A l’occasion du bicentenaire de la naissance d’Auguste Mariette et du cent-cinquantenaire de la création de l’opéra Aïda de Giuseppe Verdi, l’Institut français d’Égypte explore les liens, parfois méconnus entre le grand égyptologue et l’opéra le plus emblématique de l’Égypte.


L’Institut français d’Egypte rassemble une trentaine de reproductions de croquis et dessins de costumes et de décors de la première représentation d’Aïda – donnée le 24 décembre 1871 au Caire. Ils sont réalisés par la main de Mariette, ou visés par lui, et montrent, derrière l’égyptologue, la précision de l’artiste et sa quête de rendre « vrai » cet opéra pharaonique.

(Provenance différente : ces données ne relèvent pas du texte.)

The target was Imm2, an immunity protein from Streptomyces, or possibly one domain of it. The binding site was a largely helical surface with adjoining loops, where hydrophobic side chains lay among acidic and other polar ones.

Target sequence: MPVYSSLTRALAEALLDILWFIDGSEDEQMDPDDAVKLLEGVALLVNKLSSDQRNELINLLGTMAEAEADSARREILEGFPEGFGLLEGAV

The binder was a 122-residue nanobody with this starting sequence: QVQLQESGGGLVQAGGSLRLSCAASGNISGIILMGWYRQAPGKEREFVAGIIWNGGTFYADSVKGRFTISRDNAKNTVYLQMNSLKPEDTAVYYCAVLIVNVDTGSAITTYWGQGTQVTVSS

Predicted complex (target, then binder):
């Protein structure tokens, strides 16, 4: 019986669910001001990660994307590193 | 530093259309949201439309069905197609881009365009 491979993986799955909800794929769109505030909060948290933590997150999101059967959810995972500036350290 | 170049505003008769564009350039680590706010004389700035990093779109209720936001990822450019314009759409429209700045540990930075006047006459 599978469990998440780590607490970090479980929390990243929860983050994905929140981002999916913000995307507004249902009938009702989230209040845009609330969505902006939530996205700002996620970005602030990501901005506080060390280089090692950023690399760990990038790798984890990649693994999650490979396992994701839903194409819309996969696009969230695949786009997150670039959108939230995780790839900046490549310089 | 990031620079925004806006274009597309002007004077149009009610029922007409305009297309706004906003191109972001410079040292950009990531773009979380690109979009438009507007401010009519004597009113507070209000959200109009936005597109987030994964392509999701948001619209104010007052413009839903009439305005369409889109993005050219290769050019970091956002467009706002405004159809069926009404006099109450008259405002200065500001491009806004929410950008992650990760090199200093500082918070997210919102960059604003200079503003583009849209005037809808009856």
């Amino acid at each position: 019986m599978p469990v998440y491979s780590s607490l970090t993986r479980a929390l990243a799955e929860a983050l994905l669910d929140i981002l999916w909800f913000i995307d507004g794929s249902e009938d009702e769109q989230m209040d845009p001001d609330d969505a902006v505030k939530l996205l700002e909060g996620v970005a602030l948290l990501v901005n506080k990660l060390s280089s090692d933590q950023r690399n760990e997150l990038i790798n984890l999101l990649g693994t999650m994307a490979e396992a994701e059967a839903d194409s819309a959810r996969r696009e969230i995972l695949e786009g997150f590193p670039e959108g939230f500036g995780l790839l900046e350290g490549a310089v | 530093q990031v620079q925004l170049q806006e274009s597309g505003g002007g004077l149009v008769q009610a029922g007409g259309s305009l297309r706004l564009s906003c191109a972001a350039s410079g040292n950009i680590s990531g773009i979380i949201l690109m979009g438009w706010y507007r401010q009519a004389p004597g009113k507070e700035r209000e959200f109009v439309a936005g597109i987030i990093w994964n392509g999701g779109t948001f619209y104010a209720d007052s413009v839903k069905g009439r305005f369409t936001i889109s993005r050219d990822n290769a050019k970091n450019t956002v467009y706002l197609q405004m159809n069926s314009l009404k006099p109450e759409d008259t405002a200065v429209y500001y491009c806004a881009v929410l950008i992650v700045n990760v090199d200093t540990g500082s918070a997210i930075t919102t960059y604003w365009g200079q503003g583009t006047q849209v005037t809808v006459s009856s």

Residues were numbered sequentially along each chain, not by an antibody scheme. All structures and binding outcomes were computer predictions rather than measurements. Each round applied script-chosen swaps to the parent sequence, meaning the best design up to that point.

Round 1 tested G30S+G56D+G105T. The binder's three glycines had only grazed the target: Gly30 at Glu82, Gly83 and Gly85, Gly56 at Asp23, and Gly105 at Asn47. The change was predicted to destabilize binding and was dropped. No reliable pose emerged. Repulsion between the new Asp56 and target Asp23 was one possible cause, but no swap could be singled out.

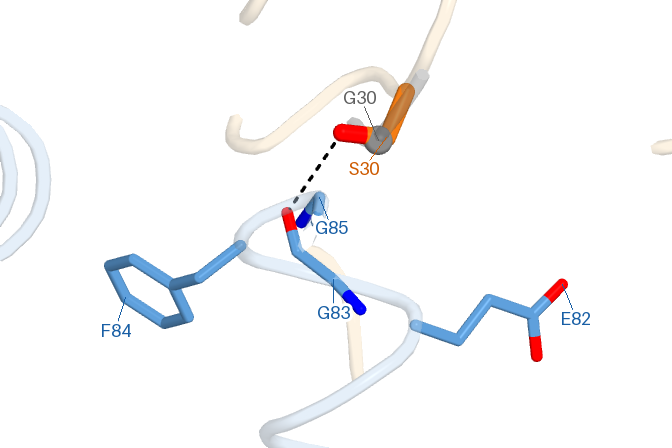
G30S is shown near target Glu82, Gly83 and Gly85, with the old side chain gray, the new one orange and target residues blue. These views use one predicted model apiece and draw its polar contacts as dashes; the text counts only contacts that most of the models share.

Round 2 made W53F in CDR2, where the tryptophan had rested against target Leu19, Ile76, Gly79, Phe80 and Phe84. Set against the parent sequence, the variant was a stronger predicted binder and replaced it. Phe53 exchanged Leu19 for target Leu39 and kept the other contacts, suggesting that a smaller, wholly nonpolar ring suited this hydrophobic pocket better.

Aïda est le 6ème opéra le plus joué dans le monde chaque année. Mariette a proposé l’intrigue au Khédive Ismaïl, après l’avoir écrit dans sa maisonnette de Sérapeum.
L’ensemble des éléments présentés sont issus des collections de la bibliothèque de l’Opéra, légués par le fils de Mariette, et transférés depuis à la Bibliothèque Nationale de France. Certains, que nous verrons dans l’exposition, ne sont pas de sa main, comme ceux de Jules Marre, qui assistait Mariette pour la « mise au net » des dessins, et d’Henri de Montaut. Un exemplaire du carnet de croquis de celui-ci est d’ailleurs présenté dans l’exposition permanente de l’Opéra du Caire.

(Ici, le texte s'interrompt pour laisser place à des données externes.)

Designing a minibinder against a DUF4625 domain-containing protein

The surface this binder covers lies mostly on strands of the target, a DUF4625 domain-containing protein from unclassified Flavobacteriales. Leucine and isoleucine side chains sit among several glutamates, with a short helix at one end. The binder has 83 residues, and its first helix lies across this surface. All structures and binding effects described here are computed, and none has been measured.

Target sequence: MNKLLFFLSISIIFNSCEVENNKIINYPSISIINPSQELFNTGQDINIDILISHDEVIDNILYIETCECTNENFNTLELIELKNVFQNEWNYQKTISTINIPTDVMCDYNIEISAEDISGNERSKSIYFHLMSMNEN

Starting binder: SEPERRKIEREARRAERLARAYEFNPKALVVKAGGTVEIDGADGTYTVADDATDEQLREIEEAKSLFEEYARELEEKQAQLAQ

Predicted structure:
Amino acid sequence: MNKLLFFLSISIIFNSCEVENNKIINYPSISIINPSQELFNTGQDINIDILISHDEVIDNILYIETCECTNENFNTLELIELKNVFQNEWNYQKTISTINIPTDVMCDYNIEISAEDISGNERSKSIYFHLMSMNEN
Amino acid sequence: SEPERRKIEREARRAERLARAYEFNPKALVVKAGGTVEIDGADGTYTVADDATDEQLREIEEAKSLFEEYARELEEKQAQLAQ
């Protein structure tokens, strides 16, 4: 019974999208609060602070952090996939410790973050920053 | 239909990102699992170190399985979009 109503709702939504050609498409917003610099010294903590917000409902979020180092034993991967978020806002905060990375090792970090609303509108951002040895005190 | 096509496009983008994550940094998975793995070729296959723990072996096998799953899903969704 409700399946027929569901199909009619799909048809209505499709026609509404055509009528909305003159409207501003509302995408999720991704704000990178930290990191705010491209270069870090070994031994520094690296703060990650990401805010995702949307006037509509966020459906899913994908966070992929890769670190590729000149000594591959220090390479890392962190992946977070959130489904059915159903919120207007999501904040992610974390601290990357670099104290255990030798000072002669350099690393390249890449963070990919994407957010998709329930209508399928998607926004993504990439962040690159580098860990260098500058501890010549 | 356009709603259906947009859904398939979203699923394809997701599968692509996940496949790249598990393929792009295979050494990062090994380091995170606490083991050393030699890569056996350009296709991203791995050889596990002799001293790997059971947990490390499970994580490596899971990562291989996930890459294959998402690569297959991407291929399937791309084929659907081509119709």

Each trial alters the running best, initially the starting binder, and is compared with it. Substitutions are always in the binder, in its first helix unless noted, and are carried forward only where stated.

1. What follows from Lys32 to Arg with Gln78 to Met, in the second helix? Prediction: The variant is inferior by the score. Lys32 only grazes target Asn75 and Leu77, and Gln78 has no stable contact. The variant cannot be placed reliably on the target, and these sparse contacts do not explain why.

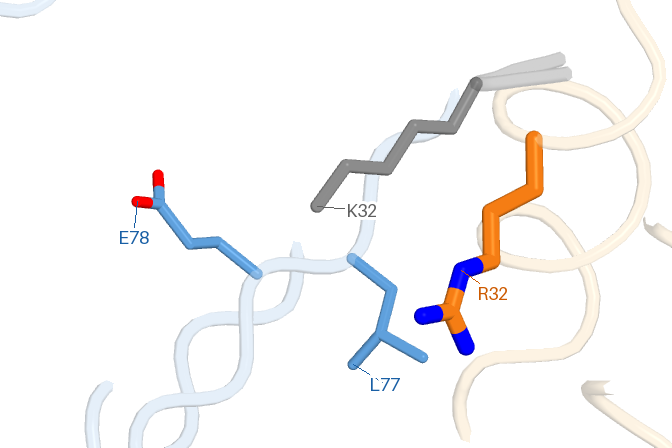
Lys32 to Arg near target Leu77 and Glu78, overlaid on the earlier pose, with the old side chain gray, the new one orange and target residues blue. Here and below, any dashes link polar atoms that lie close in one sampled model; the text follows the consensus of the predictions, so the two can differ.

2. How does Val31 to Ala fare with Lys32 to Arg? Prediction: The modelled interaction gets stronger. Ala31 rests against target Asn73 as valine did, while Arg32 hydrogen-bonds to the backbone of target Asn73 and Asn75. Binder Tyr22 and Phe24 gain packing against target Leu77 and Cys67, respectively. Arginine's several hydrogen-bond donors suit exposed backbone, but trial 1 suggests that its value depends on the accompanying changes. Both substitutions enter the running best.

Jusqu’au 19 février 2022, de nombreux rendez-vous culturels seront proposés autour des figures d’Aïda et de Mariette, notamment : Le 2 décembre à l’IFAO, un dialogue s’est tenu entre deux directrices de musée, le Dr Sabah Abdelrazek, directrice du Musée du Caire fondé par Mariette et Elikya Kandot, directrice du Musée de Boulogne-sur-Mer, pour un échange inédit entre les héritages croisés de ces musées. Les deux villes portent son héritage au quotidien – tant égyptologique que culturel. Cette rencontre inédite entre les deux directrices des musées a permis de mettre en miroir ces deux héritages et de tisser des parcours contemporains.

Par ailleurs, le 10 décembre à l’Institut français d’Egypte, un rendez-vous a eu lieu autour de la BD avec le dessinateur WINOC, auteur de « Sur les pas de Mariette ».
Seule BD francophone dédiée à cette figure historique, née à Boulogne-Sur-Mer, elle retrace, la vie de cet égyptologue, à l’aube justement d’écrire le scénario de Mariette. Winoc présentant une partie des planches de son album à cette occasion.

Au cours des prochains jours, une programmation spéciale, plusieurs conférences et projection, dans les espaces de l’IFE rénovés, notamment autour du costume orientaliste (le 19), autour du chercheur Khemais Ben Lakdar Rezgui ; de la figure du colonel Bouchard, découvreur de la pierre de Rosette (le 28) avec le Dr Ahmed Youssef, et d’autres belles surprises.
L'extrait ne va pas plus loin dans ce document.